Saying there’s no such place as hell has cost one of the most prominent spiritual leaders in the country his job, church and place on Christian radio.
What would make Bishop Carlton Pearson of Tulsa, Okla., who was mentored by Oral Roberts and greeted by presidents at the White House, also proclaim that Jesus isn’t coming back just for Christians — but also Muslims, Jews and atheists?
From the Sunday morning pulpits of most Christian houses of worship, the message is you have to accept Christ to be eligible for heaven. And then there are certain things you have to do, namely adhering to the Ten Commandments.
But Pearson says he had a revelation that changed his ministry while sitting in front of his television, watching displaced African refugees. Then he went back to the Bible he had been teaching from for more than 30 years.
“We can’t conceive a ‘hell-less’ Christianity,” says Pearson, who was recently the subject of a “Dateline NBC” segment chronicling the loss of 5,000 of his 6,000 members, the $50,000-a-Sunday collection plate, and even the church building to foreclosure.

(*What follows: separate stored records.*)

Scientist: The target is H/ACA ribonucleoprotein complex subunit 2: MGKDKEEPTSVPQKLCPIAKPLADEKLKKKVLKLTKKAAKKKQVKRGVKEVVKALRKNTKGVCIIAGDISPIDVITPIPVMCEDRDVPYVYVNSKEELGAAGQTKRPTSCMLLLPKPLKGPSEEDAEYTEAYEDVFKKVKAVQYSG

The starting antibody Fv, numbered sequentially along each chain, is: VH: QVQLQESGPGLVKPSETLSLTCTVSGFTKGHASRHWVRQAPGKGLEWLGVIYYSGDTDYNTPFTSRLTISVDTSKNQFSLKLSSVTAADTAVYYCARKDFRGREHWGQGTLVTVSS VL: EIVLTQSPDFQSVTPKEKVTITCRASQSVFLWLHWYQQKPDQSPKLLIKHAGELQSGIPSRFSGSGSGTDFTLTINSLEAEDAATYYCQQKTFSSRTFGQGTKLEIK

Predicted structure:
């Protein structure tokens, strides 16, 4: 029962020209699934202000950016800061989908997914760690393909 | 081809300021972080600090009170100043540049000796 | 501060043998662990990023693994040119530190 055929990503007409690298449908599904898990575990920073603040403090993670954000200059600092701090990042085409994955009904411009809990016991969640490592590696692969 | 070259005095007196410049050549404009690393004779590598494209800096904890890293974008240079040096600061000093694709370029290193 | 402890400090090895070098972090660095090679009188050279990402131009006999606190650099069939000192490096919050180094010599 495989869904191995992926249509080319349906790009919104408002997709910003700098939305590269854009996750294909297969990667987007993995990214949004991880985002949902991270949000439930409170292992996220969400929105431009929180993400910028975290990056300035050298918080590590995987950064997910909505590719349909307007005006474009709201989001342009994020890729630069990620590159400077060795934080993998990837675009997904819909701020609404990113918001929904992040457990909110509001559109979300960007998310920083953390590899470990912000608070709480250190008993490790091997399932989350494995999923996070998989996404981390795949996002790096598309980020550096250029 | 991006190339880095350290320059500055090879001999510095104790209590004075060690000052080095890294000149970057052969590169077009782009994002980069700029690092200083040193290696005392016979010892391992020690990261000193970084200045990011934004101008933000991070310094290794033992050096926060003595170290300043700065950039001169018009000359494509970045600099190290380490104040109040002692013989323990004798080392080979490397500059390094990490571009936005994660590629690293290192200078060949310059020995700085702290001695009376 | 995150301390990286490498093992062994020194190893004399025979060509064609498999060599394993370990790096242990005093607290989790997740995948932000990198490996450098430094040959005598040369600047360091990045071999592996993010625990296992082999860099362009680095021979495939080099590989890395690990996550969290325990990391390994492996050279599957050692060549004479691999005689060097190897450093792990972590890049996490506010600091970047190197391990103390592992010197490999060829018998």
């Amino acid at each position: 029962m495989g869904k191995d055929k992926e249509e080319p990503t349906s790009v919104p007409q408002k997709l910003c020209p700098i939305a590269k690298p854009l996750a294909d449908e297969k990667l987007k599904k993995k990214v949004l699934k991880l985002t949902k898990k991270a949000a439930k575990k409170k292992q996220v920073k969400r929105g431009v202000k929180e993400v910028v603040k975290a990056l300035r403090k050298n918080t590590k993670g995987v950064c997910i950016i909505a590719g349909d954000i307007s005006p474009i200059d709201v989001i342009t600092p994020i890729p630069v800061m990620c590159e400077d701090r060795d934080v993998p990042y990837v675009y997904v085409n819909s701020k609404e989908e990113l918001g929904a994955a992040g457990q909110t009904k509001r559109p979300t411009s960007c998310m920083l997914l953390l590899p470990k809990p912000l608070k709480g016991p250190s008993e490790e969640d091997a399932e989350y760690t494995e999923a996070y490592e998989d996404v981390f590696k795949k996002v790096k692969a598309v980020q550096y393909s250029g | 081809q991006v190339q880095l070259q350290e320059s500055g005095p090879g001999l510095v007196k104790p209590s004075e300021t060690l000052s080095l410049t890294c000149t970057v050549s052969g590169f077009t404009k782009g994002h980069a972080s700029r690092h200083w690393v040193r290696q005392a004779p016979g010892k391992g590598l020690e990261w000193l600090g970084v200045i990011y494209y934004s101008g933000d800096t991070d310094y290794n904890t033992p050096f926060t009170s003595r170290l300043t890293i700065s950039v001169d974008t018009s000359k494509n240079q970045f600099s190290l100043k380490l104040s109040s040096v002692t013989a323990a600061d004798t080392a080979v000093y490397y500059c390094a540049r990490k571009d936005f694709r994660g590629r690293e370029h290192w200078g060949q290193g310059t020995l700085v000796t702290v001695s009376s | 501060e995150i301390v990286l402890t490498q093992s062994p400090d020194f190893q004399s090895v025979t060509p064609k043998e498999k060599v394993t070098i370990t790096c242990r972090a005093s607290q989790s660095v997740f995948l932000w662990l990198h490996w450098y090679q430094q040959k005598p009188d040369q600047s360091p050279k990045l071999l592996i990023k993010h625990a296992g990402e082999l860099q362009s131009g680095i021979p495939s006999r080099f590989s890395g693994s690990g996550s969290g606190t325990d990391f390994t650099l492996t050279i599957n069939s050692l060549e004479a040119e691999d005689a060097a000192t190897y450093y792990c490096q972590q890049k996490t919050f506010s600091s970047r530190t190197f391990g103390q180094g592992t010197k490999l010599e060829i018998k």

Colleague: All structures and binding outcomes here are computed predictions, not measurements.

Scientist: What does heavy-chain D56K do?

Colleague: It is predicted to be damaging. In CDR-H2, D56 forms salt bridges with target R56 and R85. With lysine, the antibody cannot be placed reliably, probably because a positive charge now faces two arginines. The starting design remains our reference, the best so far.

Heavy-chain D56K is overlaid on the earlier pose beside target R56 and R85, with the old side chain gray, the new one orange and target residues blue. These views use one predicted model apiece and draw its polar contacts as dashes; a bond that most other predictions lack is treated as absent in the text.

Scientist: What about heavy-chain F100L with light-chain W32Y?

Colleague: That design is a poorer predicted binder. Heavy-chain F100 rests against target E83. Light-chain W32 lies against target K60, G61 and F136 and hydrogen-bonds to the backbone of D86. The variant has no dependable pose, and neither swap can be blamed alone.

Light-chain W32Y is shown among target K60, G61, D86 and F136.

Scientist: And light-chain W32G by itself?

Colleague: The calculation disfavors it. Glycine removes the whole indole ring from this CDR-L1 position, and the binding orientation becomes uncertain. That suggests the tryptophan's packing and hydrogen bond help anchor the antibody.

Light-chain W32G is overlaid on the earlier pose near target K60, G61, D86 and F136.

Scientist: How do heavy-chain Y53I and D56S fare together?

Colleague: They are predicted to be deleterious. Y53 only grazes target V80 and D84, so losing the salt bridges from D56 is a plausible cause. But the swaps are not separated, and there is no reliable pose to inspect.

“We have no concept of heaven or God without the counter product. It’s hard for us to believe God just for love or faith. Most of us are motivated by an aversion to hell.
“It is OK to be who they are. That’s the thing that scares them.”
Pearson is one of the more vocal leaders of the “inclusion ministry” movement, which turns Christianity on its head: God’s not counting mens’ sins or trespasses against them. Not even Hitler’s.
“If I had a hell to put him in I would, but I don’t,” Pearson says of the leader of the Nazi regime that killed millions of Jews.
Whether we believe it or not, he says, Jesus paid that price at Calvary, where he was hung on the cross.
Christianity has “deteriorated into a cult following that Jesus is protecting us from a ‘good God’ who has a ‘bad god’ in the devil … and he’s making a list, checking it twice. That’s why we have so many paranoid Christians. … They have high expectations and extreme demands on each other.
“The whole world is already saved, they just don’t know it,” Pearson says.
The role of Christians?
“Our responsibility is not to transform people, but to inform people of God’s attitude which is good.”
Pearson has gotten letters from others who agree: “I’ve actually had people tell me, ‘Man I’m listening and studying.’ I get letters from retired pastors… (who said) God showed me this 30 years ago but I couldn’t afford to talk about it.”
Since his change in theology, Pearson has come under attack by evangelical Christians. Roberts has admonished him. Those who he helped groom, including T.D. Jakes, say they do not understand where this is coming from. His congregation has dwindled to hundreds. But Pearson is asking people to challenge their hearts.
“Did you see the Newsweek article? Billy Graham is saying the same thing.” Graham, the face of evangelical Christians, has said he can’t say who will get into heaven and who won’t.
Pearson says his preacher father has come around to his thinking. “My mother stills struggles from time to time. Her dad was a strict, strict holiness preacher. My mother couldn’t iron clothes on Sunday. She still struggles.”
What about sin?
“You’ll never know you are free from sin until you know you are free to sin and still be advocated.”
Pearson will release a book on the subject in October.